Pull every line holding the word "improve" out of the data and copy it.
========================
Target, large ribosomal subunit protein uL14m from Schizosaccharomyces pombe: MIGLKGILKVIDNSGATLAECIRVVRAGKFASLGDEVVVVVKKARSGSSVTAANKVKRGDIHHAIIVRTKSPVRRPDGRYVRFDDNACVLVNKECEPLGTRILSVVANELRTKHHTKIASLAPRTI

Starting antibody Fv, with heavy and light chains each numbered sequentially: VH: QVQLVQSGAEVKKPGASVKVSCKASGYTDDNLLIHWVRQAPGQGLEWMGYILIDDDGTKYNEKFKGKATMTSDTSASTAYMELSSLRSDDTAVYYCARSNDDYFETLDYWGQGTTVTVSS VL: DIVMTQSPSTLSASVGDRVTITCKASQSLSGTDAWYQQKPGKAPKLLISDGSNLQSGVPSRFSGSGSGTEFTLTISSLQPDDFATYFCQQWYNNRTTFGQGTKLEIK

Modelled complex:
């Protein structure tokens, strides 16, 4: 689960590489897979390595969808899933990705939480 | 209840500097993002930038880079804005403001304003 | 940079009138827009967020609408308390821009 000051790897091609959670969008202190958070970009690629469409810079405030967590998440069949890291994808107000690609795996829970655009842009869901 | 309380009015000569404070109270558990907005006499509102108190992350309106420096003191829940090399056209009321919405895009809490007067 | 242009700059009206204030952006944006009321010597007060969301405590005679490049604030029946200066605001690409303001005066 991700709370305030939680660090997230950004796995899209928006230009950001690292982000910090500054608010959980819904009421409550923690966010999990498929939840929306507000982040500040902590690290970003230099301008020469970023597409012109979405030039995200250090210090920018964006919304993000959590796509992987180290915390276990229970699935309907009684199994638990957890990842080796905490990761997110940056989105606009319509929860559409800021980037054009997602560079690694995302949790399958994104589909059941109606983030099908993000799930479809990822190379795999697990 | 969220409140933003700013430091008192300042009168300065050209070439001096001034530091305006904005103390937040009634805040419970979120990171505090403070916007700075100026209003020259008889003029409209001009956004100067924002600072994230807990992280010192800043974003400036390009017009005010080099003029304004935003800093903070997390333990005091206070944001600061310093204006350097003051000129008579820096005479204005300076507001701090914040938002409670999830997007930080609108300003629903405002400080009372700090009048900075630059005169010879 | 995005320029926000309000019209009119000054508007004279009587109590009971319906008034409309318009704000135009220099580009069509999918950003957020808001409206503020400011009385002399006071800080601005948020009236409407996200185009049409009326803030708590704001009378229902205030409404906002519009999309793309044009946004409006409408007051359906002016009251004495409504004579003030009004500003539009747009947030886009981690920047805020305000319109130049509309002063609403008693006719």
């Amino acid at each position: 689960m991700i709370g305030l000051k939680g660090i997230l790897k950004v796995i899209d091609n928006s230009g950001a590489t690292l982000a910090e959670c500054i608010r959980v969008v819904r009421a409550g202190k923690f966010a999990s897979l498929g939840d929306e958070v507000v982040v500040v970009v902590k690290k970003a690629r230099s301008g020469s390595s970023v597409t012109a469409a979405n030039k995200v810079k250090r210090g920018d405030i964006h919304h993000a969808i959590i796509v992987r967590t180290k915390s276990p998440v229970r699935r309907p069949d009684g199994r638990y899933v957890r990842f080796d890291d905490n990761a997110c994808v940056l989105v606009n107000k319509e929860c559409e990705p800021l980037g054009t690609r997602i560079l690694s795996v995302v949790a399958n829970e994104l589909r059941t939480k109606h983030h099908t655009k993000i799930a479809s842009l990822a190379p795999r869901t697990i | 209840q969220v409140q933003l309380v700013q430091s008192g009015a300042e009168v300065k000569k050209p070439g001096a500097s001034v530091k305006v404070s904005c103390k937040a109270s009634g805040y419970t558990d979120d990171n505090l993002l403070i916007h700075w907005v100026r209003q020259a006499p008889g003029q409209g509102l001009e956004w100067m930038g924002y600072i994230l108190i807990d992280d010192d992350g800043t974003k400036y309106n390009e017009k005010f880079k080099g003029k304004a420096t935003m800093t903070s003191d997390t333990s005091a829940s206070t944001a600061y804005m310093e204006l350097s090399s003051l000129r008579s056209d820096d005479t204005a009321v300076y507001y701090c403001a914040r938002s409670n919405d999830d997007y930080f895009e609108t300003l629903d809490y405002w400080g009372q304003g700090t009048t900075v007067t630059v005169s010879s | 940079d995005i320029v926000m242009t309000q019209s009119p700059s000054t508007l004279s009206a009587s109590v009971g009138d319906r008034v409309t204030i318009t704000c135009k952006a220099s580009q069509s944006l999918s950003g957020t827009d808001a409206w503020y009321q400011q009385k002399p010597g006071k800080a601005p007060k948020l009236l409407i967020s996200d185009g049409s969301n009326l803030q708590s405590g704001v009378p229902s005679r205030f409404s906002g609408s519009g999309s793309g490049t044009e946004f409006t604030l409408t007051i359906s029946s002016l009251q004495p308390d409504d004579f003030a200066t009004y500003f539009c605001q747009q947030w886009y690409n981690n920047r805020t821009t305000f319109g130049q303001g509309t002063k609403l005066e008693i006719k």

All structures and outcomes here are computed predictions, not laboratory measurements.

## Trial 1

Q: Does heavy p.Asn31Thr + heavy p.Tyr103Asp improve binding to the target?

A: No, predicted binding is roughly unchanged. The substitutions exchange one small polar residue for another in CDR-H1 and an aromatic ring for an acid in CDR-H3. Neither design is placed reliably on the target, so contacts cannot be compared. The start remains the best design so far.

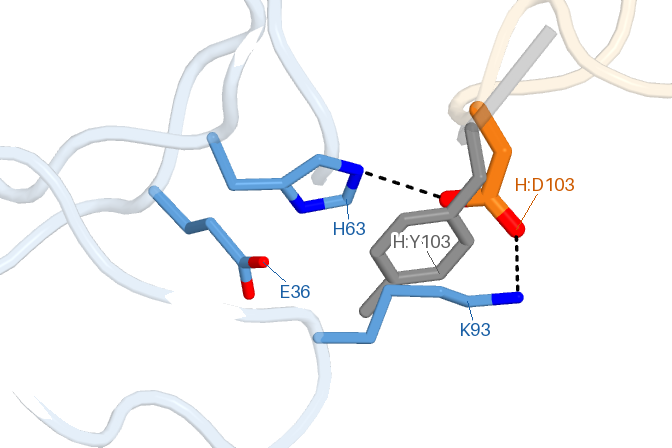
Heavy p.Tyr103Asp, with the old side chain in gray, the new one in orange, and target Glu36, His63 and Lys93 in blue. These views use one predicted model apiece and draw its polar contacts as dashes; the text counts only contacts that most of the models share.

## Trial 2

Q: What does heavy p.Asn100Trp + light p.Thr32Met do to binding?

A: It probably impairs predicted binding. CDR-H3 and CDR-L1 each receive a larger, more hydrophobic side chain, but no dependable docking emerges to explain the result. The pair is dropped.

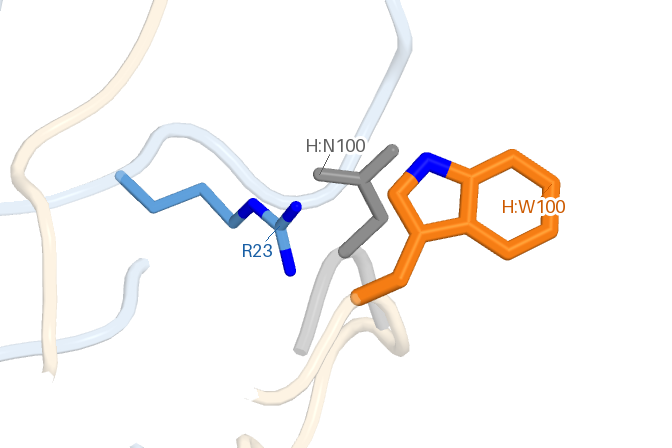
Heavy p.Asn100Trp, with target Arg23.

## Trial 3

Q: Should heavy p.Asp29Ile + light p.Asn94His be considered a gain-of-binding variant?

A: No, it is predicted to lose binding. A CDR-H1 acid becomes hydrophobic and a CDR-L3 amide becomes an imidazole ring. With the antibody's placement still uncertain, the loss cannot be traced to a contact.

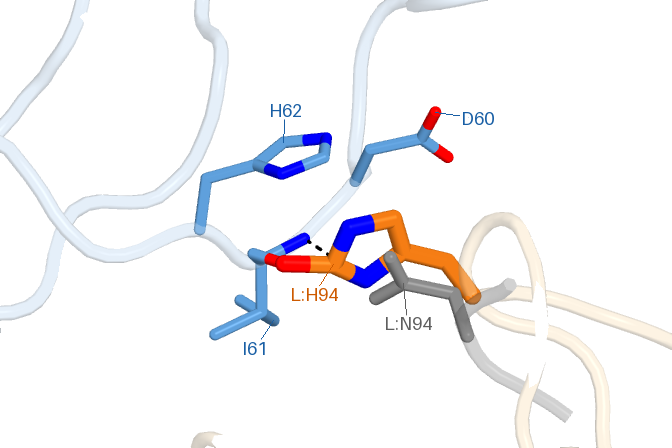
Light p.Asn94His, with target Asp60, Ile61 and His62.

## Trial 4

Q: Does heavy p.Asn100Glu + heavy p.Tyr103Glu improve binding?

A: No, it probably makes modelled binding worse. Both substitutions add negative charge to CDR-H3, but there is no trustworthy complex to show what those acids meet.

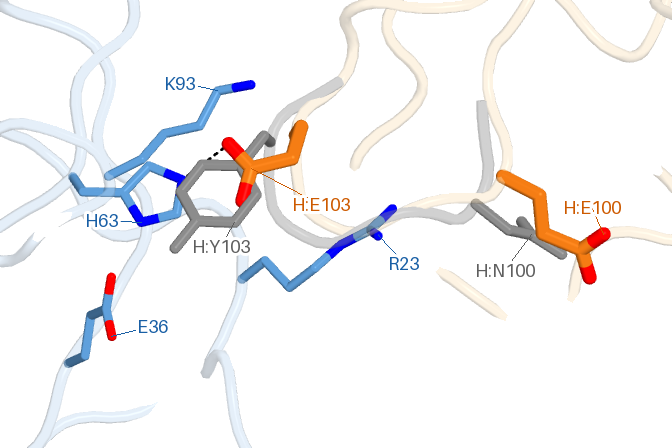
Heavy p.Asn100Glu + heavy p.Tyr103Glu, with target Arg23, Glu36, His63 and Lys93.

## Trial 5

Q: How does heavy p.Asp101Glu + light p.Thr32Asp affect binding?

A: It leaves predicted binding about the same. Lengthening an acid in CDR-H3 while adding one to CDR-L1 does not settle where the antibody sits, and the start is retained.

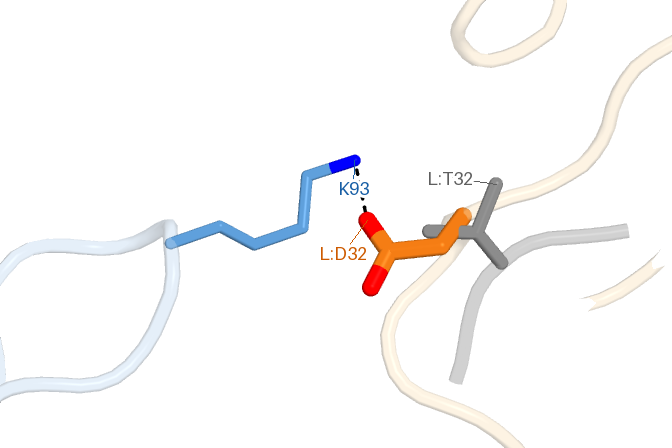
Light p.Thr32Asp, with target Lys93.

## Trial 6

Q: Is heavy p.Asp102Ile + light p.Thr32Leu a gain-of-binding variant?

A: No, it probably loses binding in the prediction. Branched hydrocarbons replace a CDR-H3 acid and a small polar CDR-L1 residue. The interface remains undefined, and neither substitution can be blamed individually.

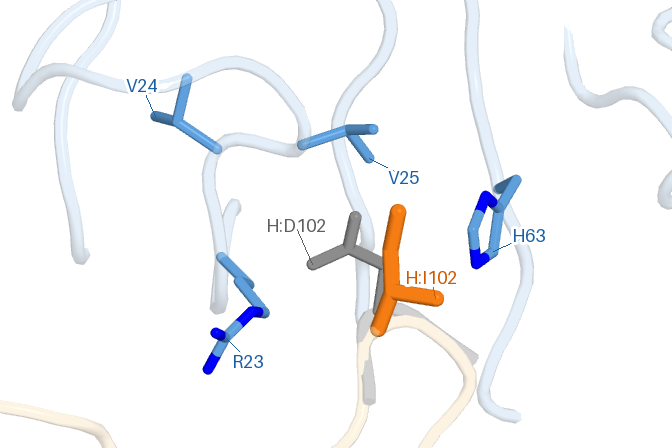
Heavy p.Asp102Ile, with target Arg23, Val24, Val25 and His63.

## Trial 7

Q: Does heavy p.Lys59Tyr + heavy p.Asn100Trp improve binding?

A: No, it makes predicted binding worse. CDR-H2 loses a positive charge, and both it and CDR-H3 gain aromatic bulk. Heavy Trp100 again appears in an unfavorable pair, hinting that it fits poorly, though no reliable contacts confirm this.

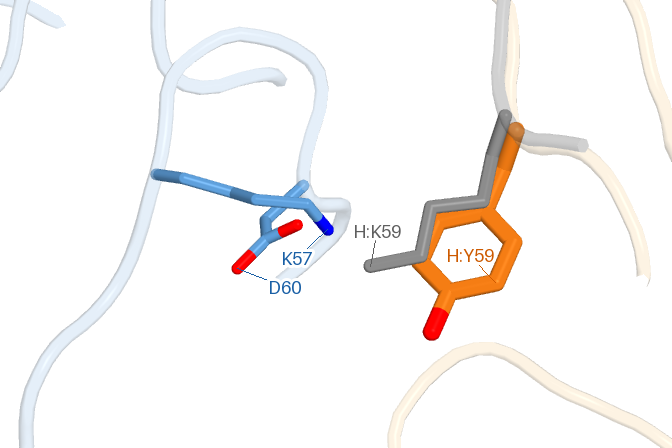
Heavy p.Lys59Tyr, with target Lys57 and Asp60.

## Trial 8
========================
*RESULT FOR THIS TASK*
Q: Does heavy p.Asn31Thr + heavy p.Tyr103Asp improve binding to the target?
Q: Does heavy p.Asn100Glu + heavy p.Tyr103Glu improve binding?
Q: Does heavy p.Lys59Tyr + heavy p.Asn100Trp improve binding?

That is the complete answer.